Bless my heart, I pop into the health food store for local honey and a barista-made double decaf cortado over ice, then into Ingles to replenish the kombucha I dragged from Brooklyn not trusting I’d find it past the Mason-Dixon Line (I’m not such a jerk really—I just liked how that sounded—it’s not just North/South prejudice needs wrangling—urban/rural too). A stop at the PO—it’s tax day—I am late, the door is locked but the postmistress pokes her head out and takes my envelopes anyway. We joke about the IRS. Over to Hagood Mill for obligatory stoneground grits.

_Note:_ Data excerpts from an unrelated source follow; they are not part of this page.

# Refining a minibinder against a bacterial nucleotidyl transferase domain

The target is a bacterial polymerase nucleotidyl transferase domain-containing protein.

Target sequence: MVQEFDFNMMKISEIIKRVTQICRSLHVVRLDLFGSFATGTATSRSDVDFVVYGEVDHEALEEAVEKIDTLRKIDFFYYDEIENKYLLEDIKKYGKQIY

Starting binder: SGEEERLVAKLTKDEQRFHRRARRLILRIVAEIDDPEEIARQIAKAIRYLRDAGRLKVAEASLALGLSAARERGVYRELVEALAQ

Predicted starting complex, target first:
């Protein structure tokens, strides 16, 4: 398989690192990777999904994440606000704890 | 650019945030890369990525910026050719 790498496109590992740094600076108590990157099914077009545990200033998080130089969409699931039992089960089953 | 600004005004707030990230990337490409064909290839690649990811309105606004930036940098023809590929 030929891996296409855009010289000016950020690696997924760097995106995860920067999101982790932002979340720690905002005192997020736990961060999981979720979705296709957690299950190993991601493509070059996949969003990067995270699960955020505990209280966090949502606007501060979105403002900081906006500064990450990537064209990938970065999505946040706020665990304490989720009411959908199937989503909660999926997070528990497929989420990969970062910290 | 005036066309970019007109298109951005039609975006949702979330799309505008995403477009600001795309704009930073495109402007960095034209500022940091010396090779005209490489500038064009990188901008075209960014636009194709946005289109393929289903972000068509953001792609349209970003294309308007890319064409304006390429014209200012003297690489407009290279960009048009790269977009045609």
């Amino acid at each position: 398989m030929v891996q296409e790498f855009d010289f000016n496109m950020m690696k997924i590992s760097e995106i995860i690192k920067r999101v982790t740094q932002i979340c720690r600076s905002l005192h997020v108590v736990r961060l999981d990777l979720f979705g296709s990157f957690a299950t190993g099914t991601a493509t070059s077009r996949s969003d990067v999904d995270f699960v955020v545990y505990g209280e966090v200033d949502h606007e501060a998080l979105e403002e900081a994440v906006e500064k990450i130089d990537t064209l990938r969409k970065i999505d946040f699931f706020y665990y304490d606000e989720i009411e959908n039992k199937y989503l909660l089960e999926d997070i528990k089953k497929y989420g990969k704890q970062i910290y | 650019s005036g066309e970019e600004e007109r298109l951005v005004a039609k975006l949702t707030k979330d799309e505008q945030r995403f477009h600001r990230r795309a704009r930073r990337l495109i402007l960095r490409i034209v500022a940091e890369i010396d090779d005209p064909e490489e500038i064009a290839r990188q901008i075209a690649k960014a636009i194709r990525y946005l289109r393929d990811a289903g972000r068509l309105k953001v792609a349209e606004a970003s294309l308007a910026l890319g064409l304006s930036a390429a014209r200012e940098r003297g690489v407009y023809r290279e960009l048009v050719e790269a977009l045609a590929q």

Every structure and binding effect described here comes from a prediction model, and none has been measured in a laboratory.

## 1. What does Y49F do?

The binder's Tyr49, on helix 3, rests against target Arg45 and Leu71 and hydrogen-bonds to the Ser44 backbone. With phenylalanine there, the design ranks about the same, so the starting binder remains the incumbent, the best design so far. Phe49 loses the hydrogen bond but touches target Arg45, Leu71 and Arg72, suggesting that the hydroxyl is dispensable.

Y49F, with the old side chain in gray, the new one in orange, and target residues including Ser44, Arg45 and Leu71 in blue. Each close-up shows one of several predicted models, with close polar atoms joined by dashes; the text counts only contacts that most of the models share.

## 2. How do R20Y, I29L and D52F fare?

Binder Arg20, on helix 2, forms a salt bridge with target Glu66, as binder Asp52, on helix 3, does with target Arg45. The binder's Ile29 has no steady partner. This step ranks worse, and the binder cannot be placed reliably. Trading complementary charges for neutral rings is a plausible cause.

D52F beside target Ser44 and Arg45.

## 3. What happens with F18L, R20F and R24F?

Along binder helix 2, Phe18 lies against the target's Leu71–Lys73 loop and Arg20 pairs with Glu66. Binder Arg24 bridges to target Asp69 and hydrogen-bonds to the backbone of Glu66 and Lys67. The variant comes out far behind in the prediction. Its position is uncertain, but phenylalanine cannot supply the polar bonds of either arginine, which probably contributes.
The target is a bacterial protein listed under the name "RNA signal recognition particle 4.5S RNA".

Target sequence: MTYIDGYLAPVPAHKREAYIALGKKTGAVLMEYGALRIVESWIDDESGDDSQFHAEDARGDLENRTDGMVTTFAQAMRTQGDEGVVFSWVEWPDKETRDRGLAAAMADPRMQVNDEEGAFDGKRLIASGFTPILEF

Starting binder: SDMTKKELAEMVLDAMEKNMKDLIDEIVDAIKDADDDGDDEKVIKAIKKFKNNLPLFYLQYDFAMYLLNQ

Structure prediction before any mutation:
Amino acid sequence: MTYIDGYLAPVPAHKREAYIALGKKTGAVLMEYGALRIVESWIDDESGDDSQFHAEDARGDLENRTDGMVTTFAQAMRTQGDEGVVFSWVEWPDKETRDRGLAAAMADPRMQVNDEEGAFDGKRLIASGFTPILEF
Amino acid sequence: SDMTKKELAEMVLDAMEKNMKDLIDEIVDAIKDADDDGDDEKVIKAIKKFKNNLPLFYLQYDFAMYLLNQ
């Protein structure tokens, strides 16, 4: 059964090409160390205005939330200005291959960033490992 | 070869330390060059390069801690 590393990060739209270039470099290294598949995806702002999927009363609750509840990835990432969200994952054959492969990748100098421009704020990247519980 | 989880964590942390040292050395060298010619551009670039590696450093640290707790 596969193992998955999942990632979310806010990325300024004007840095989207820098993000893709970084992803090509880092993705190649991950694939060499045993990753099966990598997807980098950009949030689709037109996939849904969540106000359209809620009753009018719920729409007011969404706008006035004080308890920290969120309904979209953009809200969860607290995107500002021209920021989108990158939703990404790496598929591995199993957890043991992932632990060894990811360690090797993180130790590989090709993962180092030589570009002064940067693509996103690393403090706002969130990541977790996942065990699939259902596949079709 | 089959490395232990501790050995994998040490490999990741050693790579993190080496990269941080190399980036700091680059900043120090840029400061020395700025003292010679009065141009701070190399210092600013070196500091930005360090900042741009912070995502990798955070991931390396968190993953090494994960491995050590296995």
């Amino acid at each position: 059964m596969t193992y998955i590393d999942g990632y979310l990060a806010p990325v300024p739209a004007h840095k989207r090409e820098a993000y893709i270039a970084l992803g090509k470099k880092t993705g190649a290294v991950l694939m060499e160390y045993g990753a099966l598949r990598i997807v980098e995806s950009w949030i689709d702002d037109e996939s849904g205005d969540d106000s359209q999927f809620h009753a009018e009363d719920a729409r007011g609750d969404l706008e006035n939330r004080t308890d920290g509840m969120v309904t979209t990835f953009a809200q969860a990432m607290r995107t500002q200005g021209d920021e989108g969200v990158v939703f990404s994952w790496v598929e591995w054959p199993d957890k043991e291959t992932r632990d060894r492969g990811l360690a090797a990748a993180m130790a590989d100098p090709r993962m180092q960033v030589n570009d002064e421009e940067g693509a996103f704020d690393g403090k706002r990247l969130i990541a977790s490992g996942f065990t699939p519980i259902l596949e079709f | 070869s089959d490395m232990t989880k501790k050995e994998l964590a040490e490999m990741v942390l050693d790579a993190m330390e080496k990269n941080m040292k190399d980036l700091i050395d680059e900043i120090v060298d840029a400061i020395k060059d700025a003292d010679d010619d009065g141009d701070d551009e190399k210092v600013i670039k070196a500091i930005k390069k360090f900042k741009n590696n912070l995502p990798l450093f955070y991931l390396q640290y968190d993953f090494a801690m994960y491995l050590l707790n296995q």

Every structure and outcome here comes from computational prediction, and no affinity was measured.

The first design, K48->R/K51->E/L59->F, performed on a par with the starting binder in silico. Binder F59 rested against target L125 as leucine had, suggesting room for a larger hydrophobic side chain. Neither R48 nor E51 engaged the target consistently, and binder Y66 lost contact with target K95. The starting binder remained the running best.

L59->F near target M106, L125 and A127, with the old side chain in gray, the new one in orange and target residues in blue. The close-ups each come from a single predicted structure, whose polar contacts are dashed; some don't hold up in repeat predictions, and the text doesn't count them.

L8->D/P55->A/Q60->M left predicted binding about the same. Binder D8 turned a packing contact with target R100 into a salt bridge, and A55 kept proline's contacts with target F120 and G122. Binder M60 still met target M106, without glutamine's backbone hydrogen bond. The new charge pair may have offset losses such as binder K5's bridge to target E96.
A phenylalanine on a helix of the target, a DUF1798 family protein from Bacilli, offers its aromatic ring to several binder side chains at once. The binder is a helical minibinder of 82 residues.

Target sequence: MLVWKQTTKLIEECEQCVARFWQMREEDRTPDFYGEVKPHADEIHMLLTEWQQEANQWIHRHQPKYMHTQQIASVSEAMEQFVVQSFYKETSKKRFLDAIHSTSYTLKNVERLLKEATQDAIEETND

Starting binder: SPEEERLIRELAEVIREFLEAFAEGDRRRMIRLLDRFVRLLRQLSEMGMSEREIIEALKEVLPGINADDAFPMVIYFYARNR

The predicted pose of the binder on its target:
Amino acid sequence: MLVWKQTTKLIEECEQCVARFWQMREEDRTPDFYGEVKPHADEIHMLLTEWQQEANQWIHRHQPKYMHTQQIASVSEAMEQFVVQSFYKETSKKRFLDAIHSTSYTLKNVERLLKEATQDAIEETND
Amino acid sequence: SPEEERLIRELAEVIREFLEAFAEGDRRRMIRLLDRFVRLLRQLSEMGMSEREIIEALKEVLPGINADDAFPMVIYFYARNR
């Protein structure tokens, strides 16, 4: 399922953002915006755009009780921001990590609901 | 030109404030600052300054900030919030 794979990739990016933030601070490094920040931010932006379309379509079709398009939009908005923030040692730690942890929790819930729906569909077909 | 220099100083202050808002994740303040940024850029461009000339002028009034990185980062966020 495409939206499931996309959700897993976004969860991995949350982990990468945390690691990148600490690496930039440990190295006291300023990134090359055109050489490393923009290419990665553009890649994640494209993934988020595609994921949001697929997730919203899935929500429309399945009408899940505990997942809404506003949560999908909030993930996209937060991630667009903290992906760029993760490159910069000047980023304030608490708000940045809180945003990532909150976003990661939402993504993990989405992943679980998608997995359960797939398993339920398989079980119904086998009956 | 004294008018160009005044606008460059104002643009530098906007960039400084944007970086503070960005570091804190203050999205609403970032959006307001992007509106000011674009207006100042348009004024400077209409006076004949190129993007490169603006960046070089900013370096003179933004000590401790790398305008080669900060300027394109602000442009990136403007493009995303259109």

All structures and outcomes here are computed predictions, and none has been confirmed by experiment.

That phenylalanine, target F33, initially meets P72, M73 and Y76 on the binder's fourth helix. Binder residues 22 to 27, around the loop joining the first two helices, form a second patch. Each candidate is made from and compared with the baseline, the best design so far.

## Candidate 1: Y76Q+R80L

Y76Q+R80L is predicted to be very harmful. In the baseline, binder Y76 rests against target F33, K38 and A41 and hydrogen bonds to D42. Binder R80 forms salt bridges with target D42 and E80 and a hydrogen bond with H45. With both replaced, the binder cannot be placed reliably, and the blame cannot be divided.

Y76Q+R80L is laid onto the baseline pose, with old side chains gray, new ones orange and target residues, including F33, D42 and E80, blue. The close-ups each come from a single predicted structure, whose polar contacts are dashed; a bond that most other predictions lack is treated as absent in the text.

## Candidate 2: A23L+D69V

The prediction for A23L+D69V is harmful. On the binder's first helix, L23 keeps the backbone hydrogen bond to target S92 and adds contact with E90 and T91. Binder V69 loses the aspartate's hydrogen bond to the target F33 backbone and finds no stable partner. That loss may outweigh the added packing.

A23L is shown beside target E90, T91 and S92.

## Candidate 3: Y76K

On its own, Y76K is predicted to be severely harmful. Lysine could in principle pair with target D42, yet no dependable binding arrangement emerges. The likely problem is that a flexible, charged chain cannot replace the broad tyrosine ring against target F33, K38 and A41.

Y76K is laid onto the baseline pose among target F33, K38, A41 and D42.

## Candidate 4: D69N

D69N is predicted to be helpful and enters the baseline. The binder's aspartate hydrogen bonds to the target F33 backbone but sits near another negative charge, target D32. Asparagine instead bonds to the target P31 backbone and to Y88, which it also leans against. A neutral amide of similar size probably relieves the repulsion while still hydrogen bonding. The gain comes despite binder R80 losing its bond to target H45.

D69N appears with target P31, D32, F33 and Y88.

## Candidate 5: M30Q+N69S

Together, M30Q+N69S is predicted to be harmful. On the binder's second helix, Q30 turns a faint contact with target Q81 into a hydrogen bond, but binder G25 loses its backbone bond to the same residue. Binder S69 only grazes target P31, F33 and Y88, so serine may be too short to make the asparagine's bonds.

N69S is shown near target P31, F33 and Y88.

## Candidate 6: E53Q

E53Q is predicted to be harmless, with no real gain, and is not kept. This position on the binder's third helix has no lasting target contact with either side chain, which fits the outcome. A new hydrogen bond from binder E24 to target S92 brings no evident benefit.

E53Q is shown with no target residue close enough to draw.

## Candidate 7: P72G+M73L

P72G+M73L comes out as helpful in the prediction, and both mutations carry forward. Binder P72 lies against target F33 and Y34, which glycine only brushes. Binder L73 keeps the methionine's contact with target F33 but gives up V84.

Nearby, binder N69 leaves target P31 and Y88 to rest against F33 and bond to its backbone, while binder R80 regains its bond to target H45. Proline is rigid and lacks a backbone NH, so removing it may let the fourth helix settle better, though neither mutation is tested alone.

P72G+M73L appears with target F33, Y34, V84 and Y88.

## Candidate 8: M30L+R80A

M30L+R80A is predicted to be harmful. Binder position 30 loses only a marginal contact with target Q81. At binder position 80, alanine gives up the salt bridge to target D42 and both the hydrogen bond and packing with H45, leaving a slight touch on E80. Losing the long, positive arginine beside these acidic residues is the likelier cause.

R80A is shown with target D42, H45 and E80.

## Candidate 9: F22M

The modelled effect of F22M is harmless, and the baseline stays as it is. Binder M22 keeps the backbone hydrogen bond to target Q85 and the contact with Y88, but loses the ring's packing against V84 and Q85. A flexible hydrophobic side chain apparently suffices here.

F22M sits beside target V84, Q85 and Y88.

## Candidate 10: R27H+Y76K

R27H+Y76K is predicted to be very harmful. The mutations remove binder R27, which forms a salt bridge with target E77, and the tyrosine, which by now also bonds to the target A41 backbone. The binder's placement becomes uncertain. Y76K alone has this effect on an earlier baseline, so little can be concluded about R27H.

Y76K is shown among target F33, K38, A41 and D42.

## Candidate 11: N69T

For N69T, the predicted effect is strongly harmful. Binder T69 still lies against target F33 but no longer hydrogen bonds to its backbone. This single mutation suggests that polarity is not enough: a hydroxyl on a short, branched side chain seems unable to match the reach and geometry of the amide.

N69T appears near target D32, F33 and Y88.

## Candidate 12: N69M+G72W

One of the women who works there also sells her  handmade jewelry—she buys vintage beads and whatnot from the flea market and combines them with tiny delicate bones she gathers from road kill. Get this!!—she keeps a colony of flesh-eating beetles in a retro fitted chest freezer she keeps in a shed. The beetles clean the bones! The stuff is beautiful! Buy it! 

 

I walk to the waterfall for mid afternoon sound baths. At dusk, the frogs start singing. We are out of the Brood X zone but there are beetles (?) the size of quarters that knock against the screens—thwack, thwack, another rhythm. One night the high drama of a thunderstorm. One day we pick honeysuckle blossoms and make syrup which we eat the next day poured over toasted iron skillet cornbread. I pick over-wintered greens for supper.

 

All the “Rensings” I meet, as Ellen calls them, are collectively wonderful. Out, left, outspoken, eclectic. No one is the ‘scary southern film loop’ I’d played in my head driving down. But everyone is southern hospitality. Warmth.

 

And writing? Yes! I’m taking the time to re-read the manuscript looking for holes to fill, looking where to add layer of richness. Mornings I handwrite on the screened in porch. Afternoons I am at the computer, at the desk. From either view there are treetops filled with birds that catch my eyes between words. Of course momentum builds inversely with days left—if only, if only it were another week, or two. 

 

As the sun sets I toss my shrimp into rice congee I’d let simmer all afternoon and drizzle it with the chili crisp I’d tucked in my suitcase. The cupboard had a surprise bottle of Shaoxing cooking wine, so a splash of that too. And for dessert, Maggie, the sweetheart other resident has brought me a tin of the peanut butter chocolate chip coconut sugar balls she made in excess during some break from her writing.

 

It is not till I am home several days do I realize how deep was my sleep. And today, sitting at my computer I realize how undistracted (is that called focused?) I was. Hacking away today I hear the workmen upstairs and must go check on their work, and the hardware store because I need new window screens, and the newsletter I’m late to put out.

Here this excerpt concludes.